== RECORDS FOR PROCESSING ==
━━━━

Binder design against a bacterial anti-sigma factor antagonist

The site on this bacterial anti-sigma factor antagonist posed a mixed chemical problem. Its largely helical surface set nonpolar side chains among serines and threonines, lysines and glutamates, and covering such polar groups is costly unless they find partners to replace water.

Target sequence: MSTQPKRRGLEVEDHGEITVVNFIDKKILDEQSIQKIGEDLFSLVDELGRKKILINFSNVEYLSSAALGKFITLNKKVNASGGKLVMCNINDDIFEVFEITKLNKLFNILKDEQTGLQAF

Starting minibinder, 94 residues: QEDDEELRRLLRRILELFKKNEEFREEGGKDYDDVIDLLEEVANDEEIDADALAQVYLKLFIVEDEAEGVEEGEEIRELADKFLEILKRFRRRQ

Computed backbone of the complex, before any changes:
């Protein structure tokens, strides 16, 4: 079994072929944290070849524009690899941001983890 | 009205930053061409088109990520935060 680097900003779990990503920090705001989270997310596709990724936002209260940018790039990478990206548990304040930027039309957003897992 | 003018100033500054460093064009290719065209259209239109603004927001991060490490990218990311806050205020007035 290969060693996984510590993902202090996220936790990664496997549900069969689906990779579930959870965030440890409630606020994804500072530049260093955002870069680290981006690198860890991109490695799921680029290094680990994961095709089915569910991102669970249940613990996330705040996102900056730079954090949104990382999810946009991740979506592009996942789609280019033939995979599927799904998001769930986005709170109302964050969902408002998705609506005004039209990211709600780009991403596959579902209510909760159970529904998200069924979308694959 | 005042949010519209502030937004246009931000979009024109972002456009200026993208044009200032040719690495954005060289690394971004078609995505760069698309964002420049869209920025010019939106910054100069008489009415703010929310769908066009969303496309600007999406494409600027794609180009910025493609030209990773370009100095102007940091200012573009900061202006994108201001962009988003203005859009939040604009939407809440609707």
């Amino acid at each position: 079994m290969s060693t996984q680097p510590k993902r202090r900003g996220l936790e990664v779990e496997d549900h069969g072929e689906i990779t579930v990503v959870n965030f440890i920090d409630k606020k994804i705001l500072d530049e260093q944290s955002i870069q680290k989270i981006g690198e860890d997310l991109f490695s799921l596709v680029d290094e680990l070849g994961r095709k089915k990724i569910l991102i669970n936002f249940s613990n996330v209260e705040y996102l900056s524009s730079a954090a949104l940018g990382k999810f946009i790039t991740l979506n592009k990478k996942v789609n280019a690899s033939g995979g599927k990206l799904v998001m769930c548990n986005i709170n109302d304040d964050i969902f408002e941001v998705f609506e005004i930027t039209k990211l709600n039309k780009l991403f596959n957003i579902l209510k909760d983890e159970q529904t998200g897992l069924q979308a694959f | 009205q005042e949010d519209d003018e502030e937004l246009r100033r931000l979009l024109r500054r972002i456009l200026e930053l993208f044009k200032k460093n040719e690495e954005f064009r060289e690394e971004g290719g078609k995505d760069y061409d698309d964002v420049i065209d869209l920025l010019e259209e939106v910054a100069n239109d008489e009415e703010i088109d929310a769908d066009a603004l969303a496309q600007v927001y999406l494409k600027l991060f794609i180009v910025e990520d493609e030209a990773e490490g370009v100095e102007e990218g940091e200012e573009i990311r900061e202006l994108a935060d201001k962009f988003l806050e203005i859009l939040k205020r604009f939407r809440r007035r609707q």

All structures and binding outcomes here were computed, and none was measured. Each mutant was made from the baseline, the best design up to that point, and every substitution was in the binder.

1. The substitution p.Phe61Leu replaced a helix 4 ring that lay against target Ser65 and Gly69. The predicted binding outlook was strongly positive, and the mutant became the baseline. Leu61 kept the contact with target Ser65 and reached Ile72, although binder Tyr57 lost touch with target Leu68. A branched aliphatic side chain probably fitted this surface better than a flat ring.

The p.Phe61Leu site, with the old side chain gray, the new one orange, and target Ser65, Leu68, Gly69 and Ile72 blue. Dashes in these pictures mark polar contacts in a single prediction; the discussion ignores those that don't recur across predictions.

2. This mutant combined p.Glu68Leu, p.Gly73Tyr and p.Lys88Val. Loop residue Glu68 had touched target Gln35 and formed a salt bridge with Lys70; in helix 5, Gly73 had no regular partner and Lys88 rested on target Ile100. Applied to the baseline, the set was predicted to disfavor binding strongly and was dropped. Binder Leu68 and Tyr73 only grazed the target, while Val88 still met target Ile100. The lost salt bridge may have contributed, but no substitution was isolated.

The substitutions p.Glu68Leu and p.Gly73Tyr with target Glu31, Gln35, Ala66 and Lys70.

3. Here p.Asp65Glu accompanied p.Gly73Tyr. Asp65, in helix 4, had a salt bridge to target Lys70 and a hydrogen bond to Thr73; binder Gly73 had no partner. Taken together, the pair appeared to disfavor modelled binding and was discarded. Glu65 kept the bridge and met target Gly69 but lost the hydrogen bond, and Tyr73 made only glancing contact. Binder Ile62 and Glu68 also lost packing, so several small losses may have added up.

━━━━

== WORK INSTRUCTION ==
A word-for-word copy of the lines above from the one with "Starting minibinder, 94" through the one with "structure tokens, strides", inclusive, is the only output wanted.

== SOLUTION TO THIS TASK ==
Starting minibinder, 94 residues: QEDDEELRRLLRRILELFKKNEEFREEGGKDYDDVIDLLEEVANDEEIDADALAQVYLKLFIVEDEAEGVEEGEEIRELADKFLEILKRFRRRQ

Computed backbone of the complex, before any changes:
């Protein structure tokens, strides 16, 4: 079994072929944290070849524009690899941001983890 | 009205930053061409088109990520935060 680097900003779990990503920090705001989270997310596709990724936002209260940018790039990478990206548990304040930027039309957003897992 | 003018100033500054460093064009290719065209259209239109603004927001991060490490990218990311806050205020007035 290969060693996984510590993902202090996220936790990664496997549900069969689906990779579930959870965030440890409630606020994804500072530049260093955002870069680290981006690198860890991109490695799921680029290094680990994961095709089915569910991102669970249940613990996330705040996102900056730079954090949104990382999810946009991740979506592009996942789609280019033939995979599927799904998001769930986005709170109302964050969902408002998705609506005004039209990211709600780009991403596959579902209510909760159970529904998200069924979308694959 | 005042949010519209502030937004246009931000979009024109972002456009200026993208044009200032040719690495954005060289690394971004078609995505760069698309964002420049869209920025010019939106910054100069008489009415703010929310769908066009969303496309600007999406494409600027794609180009910025493609030209990773370009100095102007940091200012573009900061202006994108201001962009988003203005859009939040604009939407809440609707």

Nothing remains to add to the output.